Ingredients You’ll Need
The magic of these Gluten-Free Almond Flour Pancakes lies in their simplicity. Here’s what you’ll need to gather:
- Fine Blanched Almond Flour: This is the star of the show. Be sure to use fine “blanched” almond flour, not almond meal, for the lightest, fluffiest texture.
- Eggs: They provide structure and lift, binding the pancakes together.
- Unsweetened Almond Milk: To keep it dairy-free, but regular milk works perfectly too.
- Maple Syrup: Just a tablespoon for a hint of natural sweetness. Honey or agave are great substitutes.
- Baking Powder: The key leavening agent that makes these pancakes rise beautifully.
- Vanilla Extract: For that classic, warm pancake flavor.
- Sea Salt: A pinch is all it takes to balance the sweetness and enhance all the other flavors.
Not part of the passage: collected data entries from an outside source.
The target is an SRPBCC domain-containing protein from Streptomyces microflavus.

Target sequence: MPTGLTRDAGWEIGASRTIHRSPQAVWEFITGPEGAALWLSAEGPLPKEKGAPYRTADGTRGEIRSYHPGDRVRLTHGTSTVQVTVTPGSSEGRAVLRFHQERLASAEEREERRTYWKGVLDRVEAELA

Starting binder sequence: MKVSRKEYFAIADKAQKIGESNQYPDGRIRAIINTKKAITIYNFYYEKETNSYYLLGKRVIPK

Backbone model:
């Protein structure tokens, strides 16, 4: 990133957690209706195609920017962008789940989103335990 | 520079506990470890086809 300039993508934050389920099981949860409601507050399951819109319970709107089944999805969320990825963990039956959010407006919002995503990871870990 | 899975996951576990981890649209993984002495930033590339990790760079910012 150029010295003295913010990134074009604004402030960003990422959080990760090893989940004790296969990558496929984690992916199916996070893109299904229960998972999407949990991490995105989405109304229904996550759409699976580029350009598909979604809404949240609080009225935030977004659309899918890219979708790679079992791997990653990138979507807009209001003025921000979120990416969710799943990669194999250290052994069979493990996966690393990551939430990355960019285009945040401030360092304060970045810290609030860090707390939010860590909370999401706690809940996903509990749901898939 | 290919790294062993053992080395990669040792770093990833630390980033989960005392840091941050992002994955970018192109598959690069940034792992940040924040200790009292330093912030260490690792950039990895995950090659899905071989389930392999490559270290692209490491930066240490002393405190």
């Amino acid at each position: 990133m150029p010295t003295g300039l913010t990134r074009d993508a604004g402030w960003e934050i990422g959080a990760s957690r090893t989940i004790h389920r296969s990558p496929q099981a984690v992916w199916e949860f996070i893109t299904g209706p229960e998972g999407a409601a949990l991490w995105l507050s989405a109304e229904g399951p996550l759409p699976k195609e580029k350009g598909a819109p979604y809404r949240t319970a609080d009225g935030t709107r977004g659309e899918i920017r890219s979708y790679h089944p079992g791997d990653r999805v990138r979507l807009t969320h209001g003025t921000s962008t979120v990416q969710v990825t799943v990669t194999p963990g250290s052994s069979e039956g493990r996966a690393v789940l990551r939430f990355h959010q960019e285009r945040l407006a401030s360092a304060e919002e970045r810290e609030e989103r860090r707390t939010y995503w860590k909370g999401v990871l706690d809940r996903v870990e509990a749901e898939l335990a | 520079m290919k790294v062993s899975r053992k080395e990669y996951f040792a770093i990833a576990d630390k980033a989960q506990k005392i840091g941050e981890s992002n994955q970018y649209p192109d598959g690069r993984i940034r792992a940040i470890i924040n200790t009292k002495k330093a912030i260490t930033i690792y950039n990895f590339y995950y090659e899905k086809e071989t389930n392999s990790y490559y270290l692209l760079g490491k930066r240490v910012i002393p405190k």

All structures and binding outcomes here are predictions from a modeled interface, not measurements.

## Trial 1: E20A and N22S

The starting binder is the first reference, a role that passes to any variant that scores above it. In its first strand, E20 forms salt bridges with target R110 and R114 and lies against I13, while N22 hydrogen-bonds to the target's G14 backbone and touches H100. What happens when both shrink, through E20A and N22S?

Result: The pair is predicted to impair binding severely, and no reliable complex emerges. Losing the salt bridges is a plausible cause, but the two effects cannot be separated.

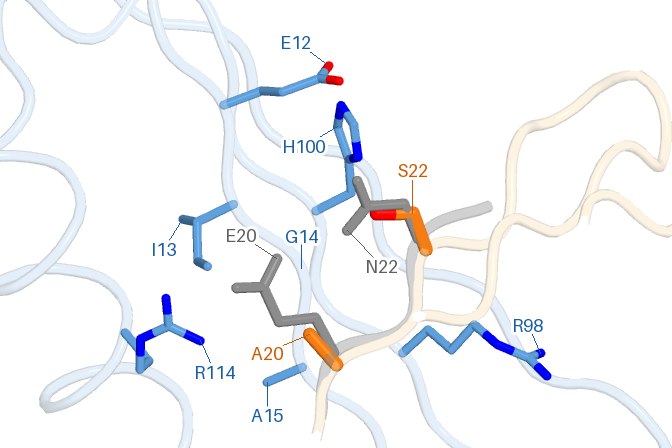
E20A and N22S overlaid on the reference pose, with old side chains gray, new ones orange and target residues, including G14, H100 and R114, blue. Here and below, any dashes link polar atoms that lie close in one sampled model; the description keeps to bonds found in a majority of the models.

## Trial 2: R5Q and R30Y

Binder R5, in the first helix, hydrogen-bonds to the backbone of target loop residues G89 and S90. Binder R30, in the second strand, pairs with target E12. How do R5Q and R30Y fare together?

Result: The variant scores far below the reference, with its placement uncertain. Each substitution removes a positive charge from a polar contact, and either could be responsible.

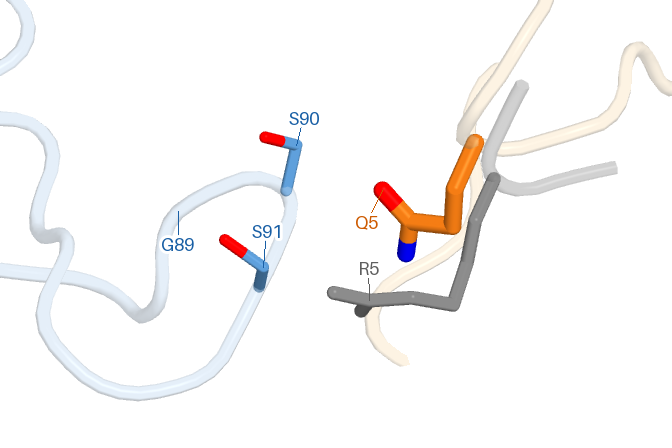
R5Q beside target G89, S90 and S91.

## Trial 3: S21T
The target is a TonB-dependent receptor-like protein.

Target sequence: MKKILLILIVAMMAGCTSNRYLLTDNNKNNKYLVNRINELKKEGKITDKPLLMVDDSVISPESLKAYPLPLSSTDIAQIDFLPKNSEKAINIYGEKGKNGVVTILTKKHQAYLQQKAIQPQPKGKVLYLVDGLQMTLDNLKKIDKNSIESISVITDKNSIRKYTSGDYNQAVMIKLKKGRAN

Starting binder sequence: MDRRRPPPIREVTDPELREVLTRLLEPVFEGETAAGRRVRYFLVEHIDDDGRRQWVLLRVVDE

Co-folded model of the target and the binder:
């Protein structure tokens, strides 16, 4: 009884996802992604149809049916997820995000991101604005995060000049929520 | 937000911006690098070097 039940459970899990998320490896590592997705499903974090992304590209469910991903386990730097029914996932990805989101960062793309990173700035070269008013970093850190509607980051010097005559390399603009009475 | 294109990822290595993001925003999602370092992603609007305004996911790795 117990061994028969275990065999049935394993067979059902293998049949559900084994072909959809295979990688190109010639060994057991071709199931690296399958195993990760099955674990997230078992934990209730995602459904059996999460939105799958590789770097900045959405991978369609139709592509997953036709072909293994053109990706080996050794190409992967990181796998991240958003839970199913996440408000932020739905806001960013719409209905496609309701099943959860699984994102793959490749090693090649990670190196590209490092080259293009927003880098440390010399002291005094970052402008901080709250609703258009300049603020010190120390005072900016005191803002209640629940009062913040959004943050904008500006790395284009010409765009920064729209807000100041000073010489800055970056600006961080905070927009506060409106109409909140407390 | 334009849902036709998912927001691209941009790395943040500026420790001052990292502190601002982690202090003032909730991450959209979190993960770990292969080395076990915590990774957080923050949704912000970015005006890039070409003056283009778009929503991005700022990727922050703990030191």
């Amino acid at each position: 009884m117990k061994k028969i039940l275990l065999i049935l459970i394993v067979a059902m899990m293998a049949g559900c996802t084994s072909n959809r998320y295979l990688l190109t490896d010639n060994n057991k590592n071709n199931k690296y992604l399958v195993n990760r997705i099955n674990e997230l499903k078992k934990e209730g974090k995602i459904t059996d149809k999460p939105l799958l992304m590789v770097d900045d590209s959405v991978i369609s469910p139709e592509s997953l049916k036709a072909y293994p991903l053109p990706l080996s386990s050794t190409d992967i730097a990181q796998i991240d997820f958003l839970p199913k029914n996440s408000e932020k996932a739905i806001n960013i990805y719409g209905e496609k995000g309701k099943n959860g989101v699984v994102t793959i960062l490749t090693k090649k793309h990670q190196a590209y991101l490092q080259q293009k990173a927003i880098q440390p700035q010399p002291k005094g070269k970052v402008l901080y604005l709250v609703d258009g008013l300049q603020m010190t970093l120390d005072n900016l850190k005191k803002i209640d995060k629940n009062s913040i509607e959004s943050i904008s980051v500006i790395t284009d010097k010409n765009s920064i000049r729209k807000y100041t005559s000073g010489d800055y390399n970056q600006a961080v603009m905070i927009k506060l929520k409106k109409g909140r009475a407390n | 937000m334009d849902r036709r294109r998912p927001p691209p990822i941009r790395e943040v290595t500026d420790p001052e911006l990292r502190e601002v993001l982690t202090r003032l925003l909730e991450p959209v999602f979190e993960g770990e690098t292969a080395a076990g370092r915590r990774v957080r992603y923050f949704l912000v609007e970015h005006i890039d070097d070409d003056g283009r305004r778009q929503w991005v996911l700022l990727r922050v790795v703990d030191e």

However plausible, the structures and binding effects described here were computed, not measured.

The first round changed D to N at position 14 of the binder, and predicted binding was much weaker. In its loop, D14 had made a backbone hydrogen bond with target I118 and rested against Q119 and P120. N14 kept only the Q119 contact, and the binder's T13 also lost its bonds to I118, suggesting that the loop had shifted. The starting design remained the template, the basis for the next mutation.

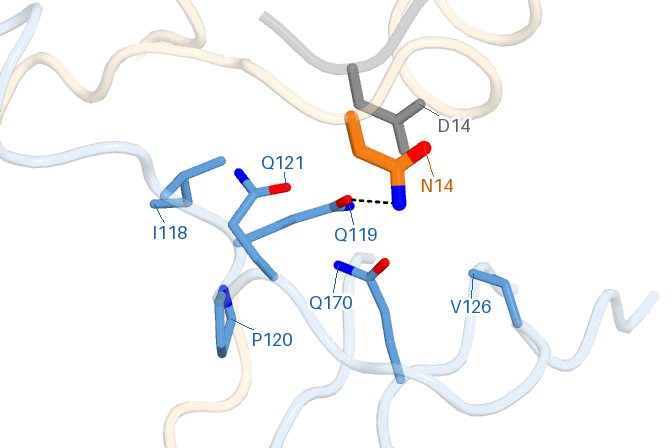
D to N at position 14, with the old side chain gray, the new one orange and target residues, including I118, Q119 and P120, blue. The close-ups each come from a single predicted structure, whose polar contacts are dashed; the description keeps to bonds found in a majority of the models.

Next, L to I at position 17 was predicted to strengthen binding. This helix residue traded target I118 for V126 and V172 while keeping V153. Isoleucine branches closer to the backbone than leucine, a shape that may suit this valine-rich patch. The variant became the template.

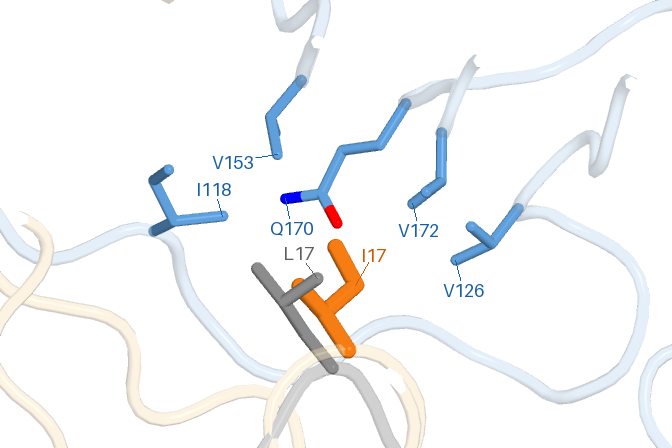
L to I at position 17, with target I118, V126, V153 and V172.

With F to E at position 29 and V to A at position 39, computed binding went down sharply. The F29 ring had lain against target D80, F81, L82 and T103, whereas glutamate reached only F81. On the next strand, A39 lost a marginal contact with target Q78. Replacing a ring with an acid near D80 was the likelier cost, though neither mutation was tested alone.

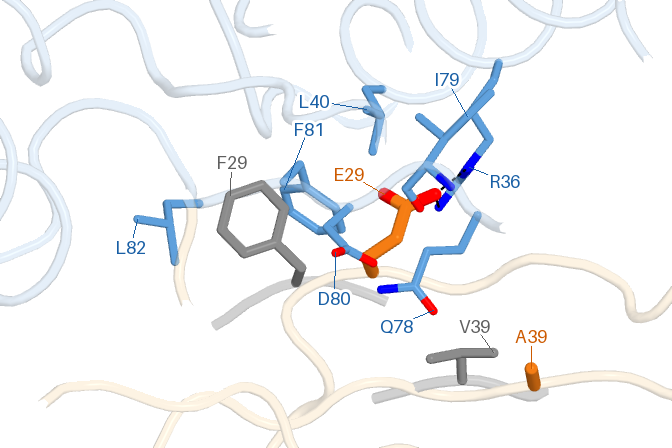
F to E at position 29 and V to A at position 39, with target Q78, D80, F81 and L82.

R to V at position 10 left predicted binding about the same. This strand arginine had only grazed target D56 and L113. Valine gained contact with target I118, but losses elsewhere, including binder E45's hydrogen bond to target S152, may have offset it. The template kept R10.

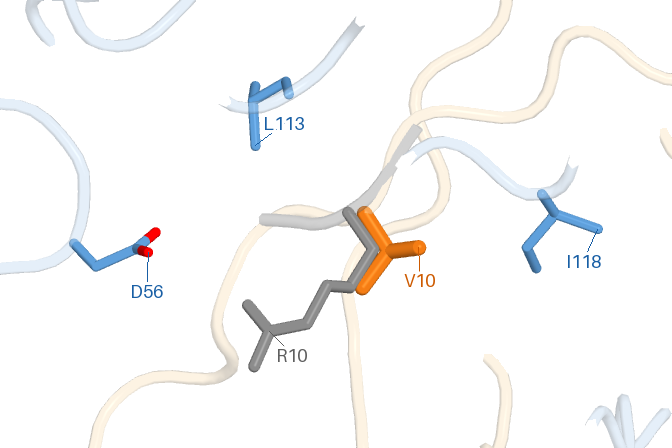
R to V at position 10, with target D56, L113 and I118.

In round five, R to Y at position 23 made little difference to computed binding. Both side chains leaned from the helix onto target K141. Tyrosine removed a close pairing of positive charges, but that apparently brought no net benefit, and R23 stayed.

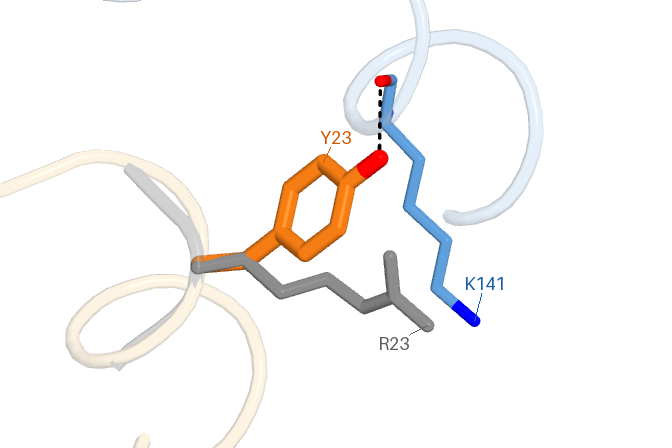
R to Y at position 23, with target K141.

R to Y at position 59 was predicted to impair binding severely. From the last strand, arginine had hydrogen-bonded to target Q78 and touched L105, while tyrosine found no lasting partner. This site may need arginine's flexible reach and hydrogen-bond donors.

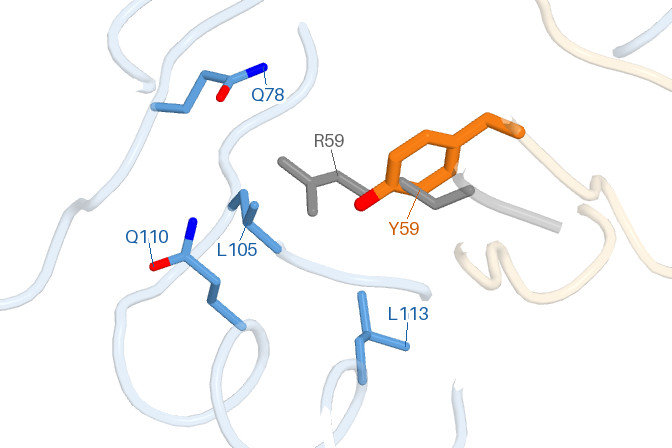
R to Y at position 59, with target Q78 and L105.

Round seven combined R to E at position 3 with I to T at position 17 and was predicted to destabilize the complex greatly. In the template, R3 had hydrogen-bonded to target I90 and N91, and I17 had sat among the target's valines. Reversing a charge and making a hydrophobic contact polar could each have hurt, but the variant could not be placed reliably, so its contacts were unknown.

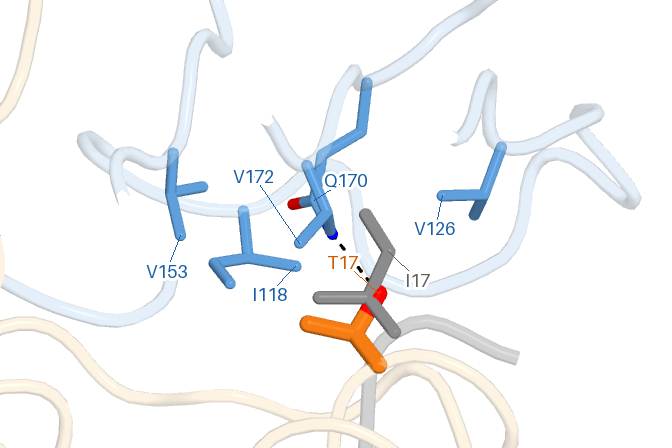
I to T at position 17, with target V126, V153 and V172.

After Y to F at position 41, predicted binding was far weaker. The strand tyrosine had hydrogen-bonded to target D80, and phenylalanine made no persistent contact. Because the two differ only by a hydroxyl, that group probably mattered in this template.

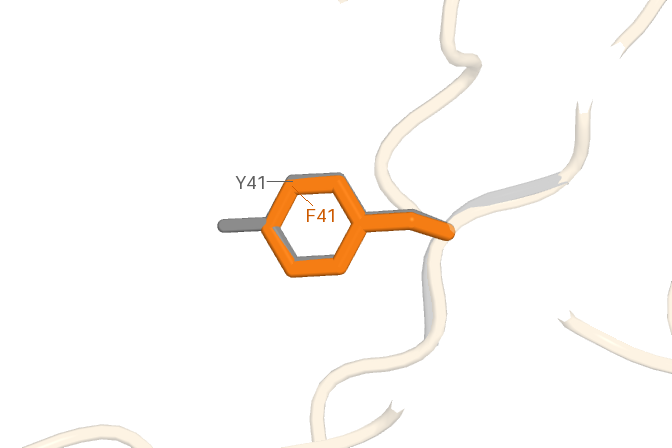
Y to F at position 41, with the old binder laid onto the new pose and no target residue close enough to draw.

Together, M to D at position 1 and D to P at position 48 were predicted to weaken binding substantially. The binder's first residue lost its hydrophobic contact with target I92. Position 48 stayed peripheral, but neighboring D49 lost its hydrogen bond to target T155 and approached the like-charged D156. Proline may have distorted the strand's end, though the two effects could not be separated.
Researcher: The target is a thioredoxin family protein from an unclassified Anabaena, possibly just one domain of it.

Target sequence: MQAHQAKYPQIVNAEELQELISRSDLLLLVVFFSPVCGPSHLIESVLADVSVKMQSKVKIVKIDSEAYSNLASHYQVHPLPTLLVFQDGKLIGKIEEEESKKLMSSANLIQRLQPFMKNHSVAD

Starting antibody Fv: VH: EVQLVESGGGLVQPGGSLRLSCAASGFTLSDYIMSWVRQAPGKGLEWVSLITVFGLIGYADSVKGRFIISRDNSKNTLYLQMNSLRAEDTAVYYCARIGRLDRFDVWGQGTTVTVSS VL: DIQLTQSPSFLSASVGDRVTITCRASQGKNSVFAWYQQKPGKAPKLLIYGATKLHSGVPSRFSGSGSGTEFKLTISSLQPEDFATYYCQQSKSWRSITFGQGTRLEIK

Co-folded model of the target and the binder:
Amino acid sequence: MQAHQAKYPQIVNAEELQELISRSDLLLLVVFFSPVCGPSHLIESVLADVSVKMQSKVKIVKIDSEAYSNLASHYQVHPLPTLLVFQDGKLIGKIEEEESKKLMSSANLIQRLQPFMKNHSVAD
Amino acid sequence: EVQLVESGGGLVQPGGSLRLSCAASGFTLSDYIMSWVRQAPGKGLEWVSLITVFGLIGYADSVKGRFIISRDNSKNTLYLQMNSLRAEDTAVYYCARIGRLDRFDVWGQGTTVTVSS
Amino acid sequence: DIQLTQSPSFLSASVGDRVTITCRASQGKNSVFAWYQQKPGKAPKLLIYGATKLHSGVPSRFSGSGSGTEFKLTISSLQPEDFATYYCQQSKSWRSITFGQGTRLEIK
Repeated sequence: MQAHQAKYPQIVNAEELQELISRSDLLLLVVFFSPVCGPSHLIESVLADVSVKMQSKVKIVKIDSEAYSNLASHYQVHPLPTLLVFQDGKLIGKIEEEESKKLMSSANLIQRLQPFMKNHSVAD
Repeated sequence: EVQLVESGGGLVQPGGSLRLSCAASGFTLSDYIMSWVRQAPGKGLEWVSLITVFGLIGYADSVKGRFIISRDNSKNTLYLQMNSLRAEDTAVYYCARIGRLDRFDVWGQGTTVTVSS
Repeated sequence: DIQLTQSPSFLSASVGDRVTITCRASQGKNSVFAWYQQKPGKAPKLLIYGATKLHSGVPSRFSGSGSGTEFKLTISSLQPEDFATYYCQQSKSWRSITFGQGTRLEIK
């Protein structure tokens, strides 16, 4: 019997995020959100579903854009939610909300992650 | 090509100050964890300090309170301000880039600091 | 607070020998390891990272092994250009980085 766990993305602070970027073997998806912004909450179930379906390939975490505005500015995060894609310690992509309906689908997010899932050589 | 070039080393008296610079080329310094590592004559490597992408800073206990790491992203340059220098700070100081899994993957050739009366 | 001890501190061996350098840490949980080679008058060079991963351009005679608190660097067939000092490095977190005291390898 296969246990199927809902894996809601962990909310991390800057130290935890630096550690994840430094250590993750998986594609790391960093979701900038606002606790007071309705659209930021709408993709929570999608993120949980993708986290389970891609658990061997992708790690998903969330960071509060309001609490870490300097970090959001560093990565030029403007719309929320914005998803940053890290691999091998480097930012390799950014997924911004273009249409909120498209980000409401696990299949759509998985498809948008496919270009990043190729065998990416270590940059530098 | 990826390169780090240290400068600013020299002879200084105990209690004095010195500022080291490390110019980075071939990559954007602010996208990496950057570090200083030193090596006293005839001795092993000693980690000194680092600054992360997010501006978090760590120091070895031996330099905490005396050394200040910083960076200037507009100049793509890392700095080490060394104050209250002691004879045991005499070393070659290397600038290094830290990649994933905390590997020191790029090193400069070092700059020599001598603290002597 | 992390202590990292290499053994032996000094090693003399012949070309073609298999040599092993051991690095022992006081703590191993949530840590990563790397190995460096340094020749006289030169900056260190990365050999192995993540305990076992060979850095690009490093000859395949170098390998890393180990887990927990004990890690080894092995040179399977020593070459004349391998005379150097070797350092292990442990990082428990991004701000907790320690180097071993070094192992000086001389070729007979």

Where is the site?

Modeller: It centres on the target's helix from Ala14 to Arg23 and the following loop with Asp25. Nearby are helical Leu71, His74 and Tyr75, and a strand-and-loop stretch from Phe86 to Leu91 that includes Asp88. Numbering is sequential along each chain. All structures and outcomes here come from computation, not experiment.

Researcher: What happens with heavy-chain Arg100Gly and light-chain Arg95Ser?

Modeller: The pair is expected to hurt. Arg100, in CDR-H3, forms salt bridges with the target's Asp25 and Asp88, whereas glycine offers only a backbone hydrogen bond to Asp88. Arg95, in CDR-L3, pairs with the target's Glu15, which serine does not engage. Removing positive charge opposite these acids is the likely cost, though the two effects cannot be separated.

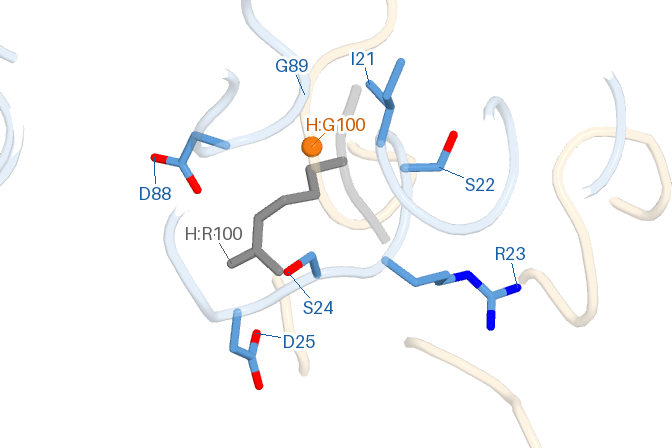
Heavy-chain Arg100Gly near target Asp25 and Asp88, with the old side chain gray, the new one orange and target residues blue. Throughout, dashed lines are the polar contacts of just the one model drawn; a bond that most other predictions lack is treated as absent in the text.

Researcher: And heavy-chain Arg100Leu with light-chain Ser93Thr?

- Oil or Butter: For greasing the pan. Coconut oil, avocado oil, or unsalted butter are all great choices.
Step-by-Step Instructions
Ready to make the best almond flour pancakes? Follow these simple steps for perfect results every time.
- Combine Dry Ingredients: In a large mixing bowl, whisk together the almond flour, baking powder, and sea salt. Breaking up any clumps now ensures a smooth batter later.
- Mix Wet Ingredients: In a separate smaller bowl, whisk the eggs, almond milk, maple syrup, and vanilla extract until well combined.
- Create the Batter: Pour the wet ingredients into the bowl with the dry ingredients. Mix gently with a spatula or whisk until just combined. It’s okay if there are a few small lumps; be careful not to overmix.
- Rest the Batter: This is a crucial step! Let the batter rest for 5-10 minutes. This allows the almond flour to absorb the liquid and the baking powder to activate, resulting in thicker, fluffier pancakes. The batter will thicken as it sits.
- Cook the Pancakes: Heat a non-stick skillet or griddle over medium-low heat. Add your oil or butter. Once hot, scoop about ¼ cup of batter per pancake onto the skillet. Cook for 2-3 minutes, or until you see bubbles forming on the surface and the edges look set.
- Flip and Finish: Carefully flip the pancakes and cook for another 1-2 minutes on the other side until golden brown. Repeat with the remaining batter, adding more oil as needed.
Tips for the Fluffiest Almond Flour Pancakes
Almond flour behaves differently than wheat flour. Keep these tips in mind for pancake perfection.

- Don’t Overmix: Mix the batter until the ingredients are just combined. Overmixing can lead to dense, tough pancakes.
- Low and Slow Heat: Almond flour can burn more quickly than regular flour. Cooking on medium-low heat ensures the inside is cooked through by the time the outside is a perfect golden-brown.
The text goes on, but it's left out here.